Task prompt:
From the listing below, reproduce exactly the lines starting with the one with "## H to E at" and going on through the one with "F to W at position 33, with", both ends kept. No picture is copied.

____________________

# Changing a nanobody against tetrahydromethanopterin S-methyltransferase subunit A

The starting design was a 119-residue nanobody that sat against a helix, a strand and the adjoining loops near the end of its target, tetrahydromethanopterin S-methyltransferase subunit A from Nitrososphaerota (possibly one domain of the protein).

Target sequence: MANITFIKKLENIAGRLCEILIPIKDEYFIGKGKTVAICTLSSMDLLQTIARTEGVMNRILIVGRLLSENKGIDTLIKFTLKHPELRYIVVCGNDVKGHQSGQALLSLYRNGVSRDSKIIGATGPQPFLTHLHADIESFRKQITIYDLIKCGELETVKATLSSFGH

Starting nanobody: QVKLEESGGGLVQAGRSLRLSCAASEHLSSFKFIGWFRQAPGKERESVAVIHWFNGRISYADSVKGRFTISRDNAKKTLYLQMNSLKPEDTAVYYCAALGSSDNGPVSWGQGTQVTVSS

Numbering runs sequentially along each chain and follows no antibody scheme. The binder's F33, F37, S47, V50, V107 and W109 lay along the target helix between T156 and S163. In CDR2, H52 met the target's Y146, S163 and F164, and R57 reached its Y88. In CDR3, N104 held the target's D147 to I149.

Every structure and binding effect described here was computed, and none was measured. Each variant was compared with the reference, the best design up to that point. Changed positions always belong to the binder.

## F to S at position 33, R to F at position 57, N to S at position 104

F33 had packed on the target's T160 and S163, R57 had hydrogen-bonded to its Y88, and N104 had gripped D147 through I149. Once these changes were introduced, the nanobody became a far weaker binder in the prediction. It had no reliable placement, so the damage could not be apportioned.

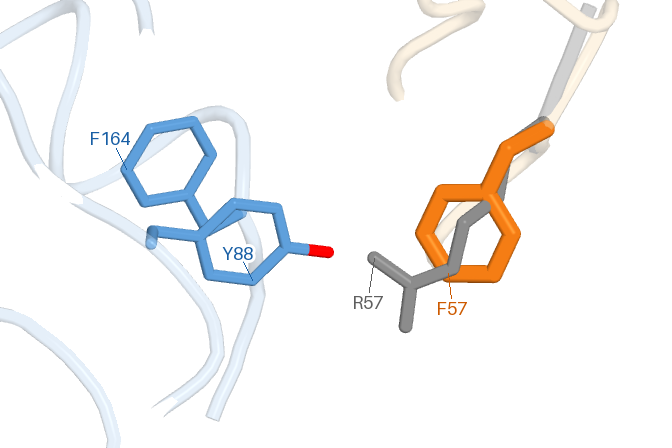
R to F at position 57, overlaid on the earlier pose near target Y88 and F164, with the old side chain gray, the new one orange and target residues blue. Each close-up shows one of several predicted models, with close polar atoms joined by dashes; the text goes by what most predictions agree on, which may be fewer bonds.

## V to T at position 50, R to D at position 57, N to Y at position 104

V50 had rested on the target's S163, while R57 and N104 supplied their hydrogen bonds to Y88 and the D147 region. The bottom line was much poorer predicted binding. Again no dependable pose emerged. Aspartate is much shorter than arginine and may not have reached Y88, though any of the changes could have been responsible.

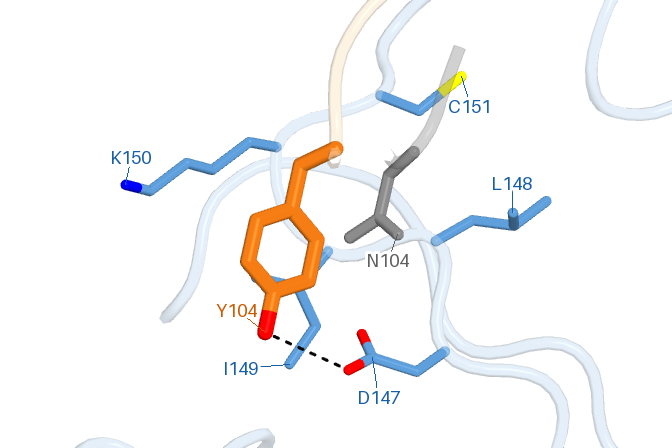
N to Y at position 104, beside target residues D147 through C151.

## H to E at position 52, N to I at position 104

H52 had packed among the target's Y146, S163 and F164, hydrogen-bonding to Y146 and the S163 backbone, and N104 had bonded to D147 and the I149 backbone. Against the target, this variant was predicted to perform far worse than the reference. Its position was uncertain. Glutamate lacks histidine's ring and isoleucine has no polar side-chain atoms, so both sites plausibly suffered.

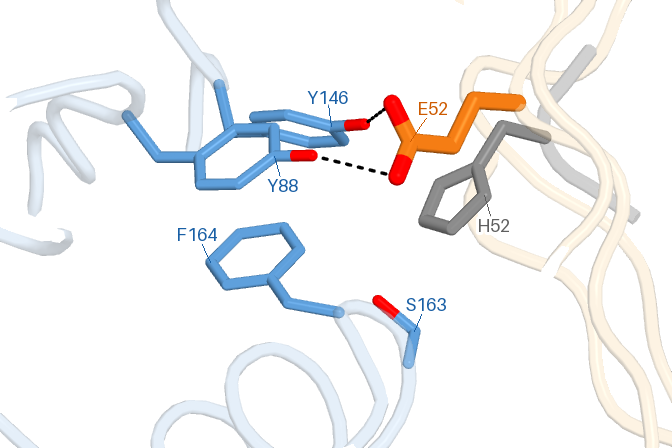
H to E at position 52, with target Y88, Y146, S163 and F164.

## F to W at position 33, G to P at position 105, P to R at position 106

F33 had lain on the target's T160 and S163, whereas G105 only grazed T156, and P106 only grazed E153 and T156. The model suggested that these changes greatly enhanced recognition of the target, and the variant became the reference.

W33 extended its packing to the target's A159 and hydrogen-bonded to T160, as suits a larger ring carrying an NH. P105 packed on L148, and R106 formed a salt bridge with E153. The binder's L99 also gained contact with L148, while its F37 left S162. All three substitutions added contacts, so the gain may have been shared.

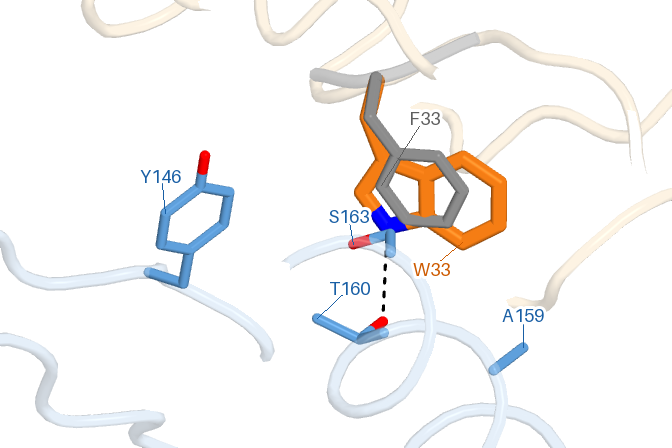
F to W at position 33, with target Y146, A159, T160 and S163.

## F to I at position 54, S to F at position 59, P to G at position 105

____________________

Result:
## H to E at position 52, N to I at position 104

H52 had packed among the target's Y146, S163 and F164, hydrogen-bonding to Y146 and the S163 backbone, and N104 had bonded to D147 and the I149 backbone. Against the target, this variant was predicted to perform far worse than the reference. Its position was uncertain. Glutamate lacks histidine's ring and isoleucine has no polar side-chain atoms, so both sites plausibly suffered.

H to E at position 52, with target Y88, Y146, S163 and F164.

## F to W at position 33, G to P at position 105, P to R at position 106

F33 had lain on the target's T160 and S163, whereas G105 only grazed T156, and P106 only grazed E153 and T156. The model suggested that these changes greatly enhanced recognition of the target, and the variant became the reference.

W33 extended its packing to the target's A159 and hydrogen-bonded to T160, as suits a larger ring carrying an NH. P105 packed on L148, and R106 formed a salt bridge with E153. The binder's L99 also gained contact with L148, while its F37 left S162. All three substitutions added contacts, so the gain may have been shared.

F to W at position 33, with target Y146, A159, T160 and S163.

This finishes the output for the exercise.